WORK TO COMPLETE =
Keep the pictures out. Restate the entries below word for word.

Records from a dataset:

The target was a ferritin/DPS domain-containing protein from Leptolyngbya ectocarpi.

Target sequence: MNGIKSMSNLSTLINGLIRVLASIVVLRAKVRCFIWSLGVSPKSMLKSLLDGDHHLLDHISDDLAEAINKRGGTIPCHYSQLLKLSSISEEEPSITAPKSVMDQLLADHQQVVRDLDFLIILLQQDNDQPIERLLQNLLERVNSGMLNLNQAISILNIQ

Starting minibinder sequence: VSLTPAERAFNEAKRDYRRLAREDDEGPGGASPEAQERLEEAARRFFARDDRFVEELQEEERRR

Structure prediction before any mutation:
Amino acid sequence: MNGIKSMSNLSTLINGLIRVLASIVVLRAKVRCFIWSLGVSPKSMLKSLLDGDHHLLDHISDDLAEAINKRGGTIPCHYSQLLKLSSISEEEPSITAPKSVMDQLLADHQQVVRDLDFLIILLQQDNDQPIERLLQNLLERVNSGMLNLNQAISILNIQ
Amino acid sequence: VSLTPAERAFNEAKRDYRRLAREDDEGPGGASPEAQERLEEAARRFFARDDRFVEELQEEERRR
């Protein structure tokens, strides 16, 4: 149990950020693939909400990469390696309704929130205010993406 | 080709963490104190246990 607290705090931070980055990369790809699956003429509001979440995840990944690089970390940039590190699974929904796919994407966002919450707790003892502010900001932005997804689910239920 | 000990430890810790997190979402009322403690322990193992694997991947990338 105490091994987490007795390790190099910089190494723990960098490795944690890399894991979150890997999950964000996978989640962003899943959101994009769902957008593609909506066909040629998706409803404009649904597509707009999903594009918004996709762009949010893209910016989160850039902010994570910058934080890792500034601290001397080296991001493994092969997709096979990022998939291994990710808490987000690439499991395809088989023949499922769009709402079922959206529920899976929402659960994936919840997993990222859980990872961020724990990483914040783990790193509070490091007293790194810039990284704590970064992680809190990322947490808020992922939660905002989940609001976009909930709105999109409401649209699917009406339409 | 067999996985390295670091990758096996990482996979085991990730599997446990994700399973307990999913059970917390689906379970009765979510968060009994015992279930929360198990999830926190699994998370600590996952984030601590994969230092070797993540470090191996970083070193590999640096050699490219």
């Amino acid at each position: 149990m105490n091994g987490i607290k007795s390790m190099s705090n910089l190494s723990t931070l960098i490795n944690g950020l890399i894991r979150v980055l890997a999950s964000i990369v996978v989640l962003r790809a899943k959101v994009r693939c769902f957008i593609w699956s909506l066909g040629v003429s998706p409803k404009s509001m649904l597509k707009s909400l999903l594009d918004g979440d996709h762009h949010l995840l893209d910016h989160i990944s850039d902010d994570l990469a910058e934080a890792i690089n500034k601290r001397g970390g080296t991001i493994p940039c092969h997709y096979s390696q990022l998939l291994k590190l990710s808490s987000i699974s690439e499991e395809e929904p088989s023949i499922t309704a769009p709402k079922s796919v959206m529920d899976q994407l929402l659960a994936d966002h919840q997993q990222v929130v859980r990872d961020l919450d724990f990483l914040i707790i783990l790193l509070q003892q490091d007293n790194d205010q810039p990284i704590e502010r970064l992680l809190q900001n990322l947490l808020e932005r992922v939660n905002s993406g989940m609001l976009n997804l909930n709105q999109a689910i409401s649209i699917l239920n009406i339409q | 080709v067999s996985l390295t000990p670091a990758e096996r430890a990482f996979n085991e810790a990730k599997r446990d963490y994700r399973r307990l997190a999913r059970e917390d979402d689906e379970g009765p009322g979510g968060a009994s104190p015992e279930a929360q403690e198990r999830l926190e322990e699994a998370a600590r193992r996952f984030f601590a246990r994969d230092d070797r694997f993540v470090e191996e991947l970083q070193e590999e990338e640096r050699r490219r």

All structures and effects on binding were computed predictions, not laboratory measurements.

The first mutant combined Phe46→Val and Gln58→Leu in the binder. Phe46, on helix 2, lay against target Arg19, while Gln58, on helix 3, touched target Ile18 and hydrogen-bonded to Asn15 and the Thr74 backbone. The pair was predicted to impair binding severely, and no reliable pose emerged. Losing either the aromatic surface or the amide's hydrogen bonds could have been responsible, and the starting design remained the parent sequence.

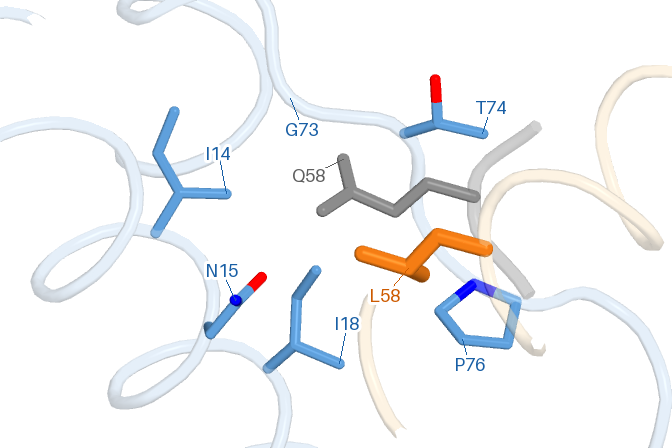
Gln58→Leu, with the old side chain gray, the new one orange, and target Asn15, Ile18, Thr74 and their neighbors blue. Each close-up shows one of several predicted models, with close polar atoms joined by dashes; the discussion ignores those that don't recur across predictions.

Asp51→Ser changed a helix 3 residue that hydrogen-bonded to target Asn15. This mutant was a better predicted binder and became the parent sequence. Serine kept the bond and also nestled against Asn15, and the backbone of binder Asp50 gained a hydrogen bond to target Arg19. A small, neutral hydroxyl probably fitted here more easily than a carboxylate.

SOLUTION TO THIS PROBLEM =
The target was a ferritin/DPS domain-containing protein from Leptolyngbya ectocarpi.

Target sequence: MNGIKSMSNLSTLINGLIRVLASIVVLRAKVRCFIWSLGVSPKSMLKSLLDGDHHLLDHISDDLAEAINKRGGTIPCHYSQLLKLSSISEEEPSITAPKSVMDQLLADHQQVVRDLDFLIILLQQDNDQPIERLLQNLLERVNSGMLNLNQAISILNIQ

Starting minibinder sequence: VSLTPAERAFNEAKRDYRRLAREDDEGPGGASPEAQERLEEAARRFFARDDRFVEELQEEERRR

Structure prediction before any mutation:
Amino acid sequence: MNGIKSMSNLSTLINGLIRVLASIVVLRAKVRCFIWSLGVSPKSMLKSLLDGDHHLLDHISDDLAEAINKRGGTIPCHYSQLLKLSSISEEEPSITAPKSVMDQLLADHQQVVRDLDFLIILLQQDNDQPIERLLQNLLERVNSGMLNLNQAISILNIQ
Amino acid sequence: VSLTPAERAFNEAKRDYRRLAREDDEGPGGASPEAQERLEEAARRFFARDDRFVEELQEEERRR
């Protein structure tokens, strides 16, 4: 149990950020693939909400990469390696309704929130205010993406 | 080709963490104190246990 607290705090931070980055990369790809699956003429509001979440995840990944690089970390940039590190699974929904796919994407966002919450707790003892502010900001932005997804689910239920 | 000990430890810790997190979402009322403690322990193992694997991947990338 105490091994987490007795390790190099910089190494723990960098490795944690890399894991979150890997999950964000996978989640962003899943959101994009769902957008593609909506066909040629998706409803404009649904597509707009999903594009918004996709762009949010893209910016989160850039902010994570910058934080890792500034601290001397080296991001493994092969997709096979990022998939291994990710808490987000690439499991395809088989023949499922769009709402079922959206529920899976929402659960994936919840997993990222859980990872961020724990990483914040783990790193509070490091007293790194810039990284704590970064992680809190990322947490808020992922939660905002989940609001976009909930709105999109409401649209699917009406339409 | 067999996985390295670091990758096996990482996979085991990730599997446990994700399973307990999913059970917390689906379970009765979510968060009994015992279930929360198990999830926190699994998370600590996952984030601590994969230092070797993540470090191996970083070193590999640096050699490219």
């Amino acid at each position: 149990m105490n091994g987490i607290k007795s390790m190099s705090n910089l190494s723990t931070l960098i490795n944690g950020l890399i894991r979150v980055l890997a999950s964000i990369v996978v989640l962003r790809a899943k959101v994009r693939c769902f957008i593609w699956s909506l066909g040629v003429s998706p409803k404009s509001m649904l597509k707009s909400l999903l594009d918004g979440d996709h762009h949010l995840l893209d910016h989160i990944s850039d902010d994570l990469a910058e934080a890792i690089n500034k601290r001397g970390g080296t991001i493994p940039c092969h997709y096979s390696q990022l998939l291994k590190l990710s808490s987000i699974s690439e499991e395809e929904p088989s023949i499922t309704a769009p709402k079922s796919v959206m529920d899976q994407l929402l659960a994936d966002h919840q997993q990222v929130v859980r990872d961020l919450d724990f990483l914040i707790i783990l790193l509070q003892q490091d007293n790194d205010q810039p990284i704590e502010r970064l992680l809190q900001n990322l947490l808020e932005r992922v939660n905002s993406g989940m609001l976009n997804l909930n709105q999109a689910i409401s649209i699917l239920n009406i339409q | 080709v067999s996985l390295t000990p670091a990758e096996r430890a990482f996979n085991e810790a990730k599997r446990d963490y994700r399973r307990l997190a999913r059970e917390d979402d689906e379970g009765p009322g979510g968060a009994s104190p015992e279930a929360q403690e198990r999830l926190e322990e699994a998370a600590r193992r996952f984030f601590a246990r994969d230092d070797r694997f993540v470090e191996e991947l970083q070193e590999e990338e640096r050699r490219r």

All structures and effects on binding were computed predictions, not laboratory measurements.

The first mutant combined Phe46→Val and Gln58→Leu in the binder. Phe46, on helix 2, lay against target Arg19, while Gln58, on helix 3, touched target Ile18 and hydrogen-bonded to Asn15 and the Thr74 backbone. The pair was predicted to impair binding severely, and no reliable pose emerged. Losing either the aromatic surface or the amide's hydrogen bonds could have been responsible, and the starting design remained the parent sequence.

Gln58→Leu, with the old side chain gray, the new one orange, and target Asn15, Ile18, Thr74 and their neighbors blue. Each close-up shows one of several predicted models, with close polar atoms joined by dashes; the discussion ignores those that don't recur across predictions.

Asp51→Ser changed a helix 3 residue that hydrogen-bonded to target Asn15. This mutant was a better predicted binder and became the parent sequence. Serine kept the bond and also nestled against Asn15, and the backbone of binder Asp50 gained a hydrogen bond to target Arg19. A small, neutral hydroxyl probably fitted here more easily than a carboxylate.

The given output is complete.